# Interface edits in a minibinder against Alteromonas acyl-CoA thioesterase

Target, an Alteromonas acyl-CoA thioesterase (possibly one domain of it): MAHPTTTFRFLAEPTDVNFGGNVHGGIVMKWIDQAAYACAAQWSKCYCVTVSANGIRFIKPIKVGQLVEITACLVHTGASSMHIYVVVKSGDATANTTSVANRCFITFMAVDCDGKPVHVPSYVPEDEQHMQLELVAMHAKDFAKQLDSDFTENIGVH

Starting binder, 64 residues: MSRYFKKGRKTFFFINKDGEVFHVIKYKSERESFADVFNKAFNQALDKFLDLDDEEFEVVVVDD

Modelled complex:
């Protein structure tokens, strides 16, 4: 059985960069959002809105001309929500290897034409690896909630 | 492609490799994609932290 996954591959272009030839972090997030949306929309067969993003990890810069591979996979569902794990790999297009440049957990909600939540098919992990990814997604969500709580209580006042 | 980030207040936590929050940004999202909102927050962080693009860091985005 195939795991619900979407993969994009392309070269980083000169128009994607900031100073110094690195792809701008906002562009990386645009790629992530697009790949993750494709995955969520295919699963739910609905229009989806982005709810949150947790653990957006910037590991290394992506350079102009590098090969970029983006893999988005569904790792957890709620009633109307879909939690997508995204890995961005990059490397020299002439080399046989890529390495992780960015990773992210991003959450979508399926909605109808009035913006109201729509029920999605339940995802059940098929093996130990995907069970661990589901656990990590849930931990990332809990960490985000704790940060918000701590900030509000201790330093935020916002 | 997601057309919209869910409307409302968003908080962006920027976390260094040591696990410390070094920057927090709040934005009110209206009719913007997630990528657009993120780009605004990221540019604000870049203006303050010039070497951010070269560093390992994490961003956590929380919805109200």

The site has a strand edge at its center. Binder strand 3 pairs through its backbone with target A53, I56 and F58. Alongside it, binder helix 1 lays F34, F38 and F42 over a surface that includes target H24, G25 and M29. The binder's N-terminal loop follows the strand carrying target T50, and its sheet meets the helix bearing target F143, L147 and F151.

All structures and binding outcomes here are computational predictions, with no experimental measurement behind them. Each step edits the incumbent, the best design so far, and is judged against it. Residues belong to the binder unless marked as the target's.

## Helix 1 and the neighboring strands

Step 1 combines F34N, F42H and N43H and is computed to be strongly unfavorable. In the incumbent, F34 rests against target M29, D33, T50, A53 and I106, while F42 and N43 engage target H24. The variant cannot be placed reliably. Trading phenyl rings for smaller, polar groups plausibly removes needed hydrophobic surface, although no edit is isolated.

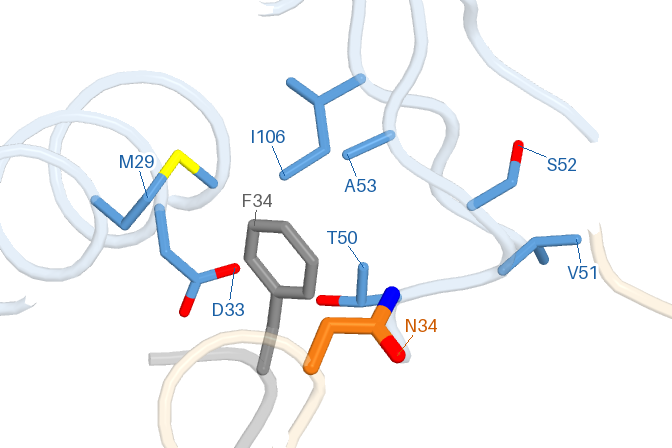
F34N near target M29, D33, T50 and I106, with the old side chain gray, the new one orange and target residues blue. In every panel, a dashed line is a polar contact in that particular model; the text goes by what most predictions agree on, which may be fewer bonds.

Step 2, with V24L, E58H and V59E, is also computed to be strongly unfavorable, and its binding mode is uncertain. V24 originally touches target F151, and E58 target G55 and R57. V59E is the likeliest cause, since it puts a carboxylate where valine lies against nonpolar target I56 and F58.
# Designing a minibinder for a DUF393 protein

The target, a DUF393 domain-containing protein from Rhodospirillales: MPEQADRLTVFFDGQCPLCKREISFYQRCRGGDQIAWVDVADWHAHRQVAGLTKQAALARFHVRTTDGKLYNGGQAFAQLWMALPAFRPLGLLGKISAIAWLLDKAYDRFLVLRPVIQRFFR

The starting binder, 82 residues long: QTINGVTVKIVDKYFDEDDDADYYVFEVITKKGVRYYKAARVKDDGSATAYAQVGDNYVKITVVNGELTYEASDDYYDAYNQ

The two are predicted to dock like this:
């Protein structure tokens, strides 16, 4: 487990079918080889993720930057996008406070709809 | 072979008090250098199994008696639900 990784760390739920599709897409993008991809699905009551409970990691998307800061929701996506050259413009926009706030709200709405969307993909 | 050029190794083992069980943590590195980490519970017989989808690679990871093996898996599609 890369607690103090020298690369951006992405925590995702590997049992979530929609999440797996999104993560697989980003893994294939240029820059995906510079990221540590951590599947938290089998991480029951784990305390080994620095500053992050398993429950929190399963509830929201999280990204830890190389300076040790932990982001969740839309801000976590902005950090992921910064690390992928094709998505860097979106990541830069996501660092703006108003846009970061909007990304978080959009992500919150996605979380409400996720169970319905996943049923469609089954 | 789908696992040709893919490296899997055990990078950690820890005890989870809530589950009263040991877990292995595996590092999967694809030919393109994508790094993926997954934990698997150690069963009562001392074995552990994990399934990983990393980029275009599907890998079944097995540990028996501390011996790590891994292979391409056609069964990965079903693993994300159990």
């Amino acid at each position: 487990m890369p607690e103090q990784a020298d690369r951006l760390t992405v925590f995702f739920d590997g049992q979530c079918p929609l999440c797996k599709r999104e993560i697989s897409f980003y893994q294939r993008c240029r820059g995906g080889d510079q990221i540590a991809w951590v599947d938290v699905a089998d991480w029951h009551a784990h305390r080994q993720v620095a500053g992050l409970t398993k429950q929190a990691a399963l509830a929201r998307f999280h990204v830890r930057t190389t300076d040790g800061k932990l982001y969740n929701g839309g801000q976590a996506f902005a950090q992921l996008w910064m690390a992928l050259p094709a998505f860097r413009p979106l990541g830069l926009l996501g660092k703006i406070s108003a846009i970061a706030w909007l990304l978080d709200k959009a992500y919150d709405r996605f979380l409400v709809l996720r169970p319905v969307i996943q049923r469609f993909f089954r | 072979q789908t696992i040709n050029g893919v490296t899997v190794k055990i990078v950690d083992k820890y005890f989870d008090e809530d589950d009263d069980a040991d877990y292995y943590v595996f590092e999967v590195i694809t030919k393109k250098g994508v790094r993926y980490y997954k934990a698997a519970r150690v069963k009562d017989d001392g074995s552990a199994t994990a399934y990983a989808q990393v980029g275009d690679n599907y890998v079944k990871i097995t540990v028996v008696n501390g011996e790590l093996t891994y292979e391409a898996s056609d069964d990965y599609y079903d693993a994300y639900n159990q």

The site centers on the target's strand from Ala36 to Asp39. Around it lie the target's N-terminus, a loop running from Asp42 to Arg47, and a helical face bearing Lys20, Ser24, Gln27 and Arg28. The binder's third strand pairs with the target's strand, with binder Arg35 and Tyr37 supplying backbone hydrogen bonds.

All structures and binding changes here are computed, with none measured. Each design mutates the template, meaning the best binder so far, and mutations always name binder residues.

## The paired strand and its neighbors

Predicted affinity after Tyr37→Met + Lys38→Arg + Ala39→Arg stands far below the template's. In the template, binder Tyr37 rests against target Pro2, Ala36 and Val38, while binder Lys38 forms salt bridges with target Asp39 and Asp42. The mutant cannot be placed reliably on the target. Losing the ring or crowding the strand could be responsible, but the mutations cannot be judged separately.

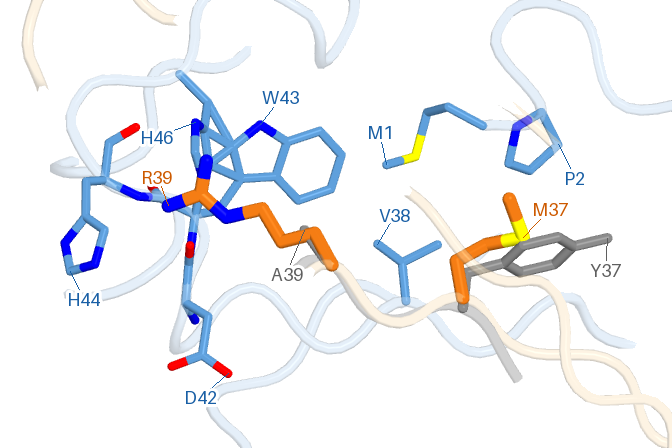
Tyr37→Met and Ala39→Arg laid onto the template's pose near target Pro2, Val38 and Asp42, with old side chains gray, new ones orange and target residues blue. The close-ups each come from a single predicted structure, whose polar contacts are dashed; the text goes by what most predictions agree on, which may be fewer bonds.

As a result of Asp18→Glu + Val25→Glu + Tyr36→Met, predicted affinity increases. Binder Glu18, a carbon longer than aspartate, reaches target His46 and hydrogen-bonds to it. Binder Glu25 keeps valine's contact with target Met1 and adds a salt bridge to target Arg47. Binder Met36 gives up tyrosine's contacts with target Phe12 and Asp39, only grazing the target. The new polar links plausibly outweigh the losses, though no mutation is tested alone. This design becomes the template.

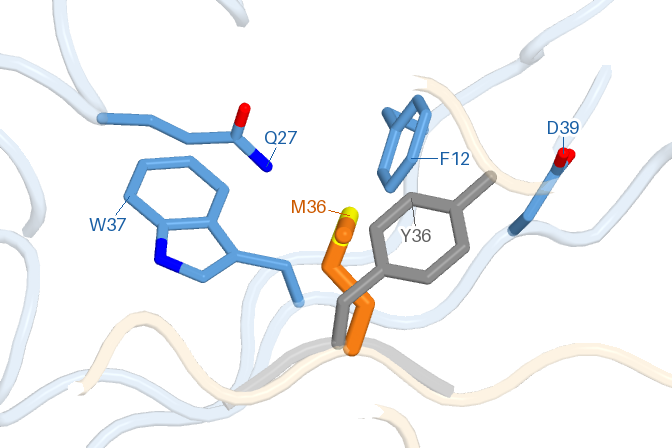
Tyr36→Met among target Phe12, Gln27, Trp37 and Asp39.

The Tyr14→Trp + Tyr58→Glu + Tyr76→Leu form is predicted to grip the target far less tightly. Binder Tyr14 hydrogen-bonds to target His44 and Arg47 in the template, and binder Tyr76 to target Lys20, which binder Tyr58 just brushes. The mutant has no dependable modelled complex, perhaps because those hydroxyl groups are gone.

════════════════════

* _YOUR ASSIGNMENT_
Please show every line of the records that holds the word "minibinder".

* _SOLUTION TO THIS PROBLEM_
# Interface edits in a minibinder against Alteromonas acyl-CoA thioesterase
# Designing a minibinder for a DUF393 protein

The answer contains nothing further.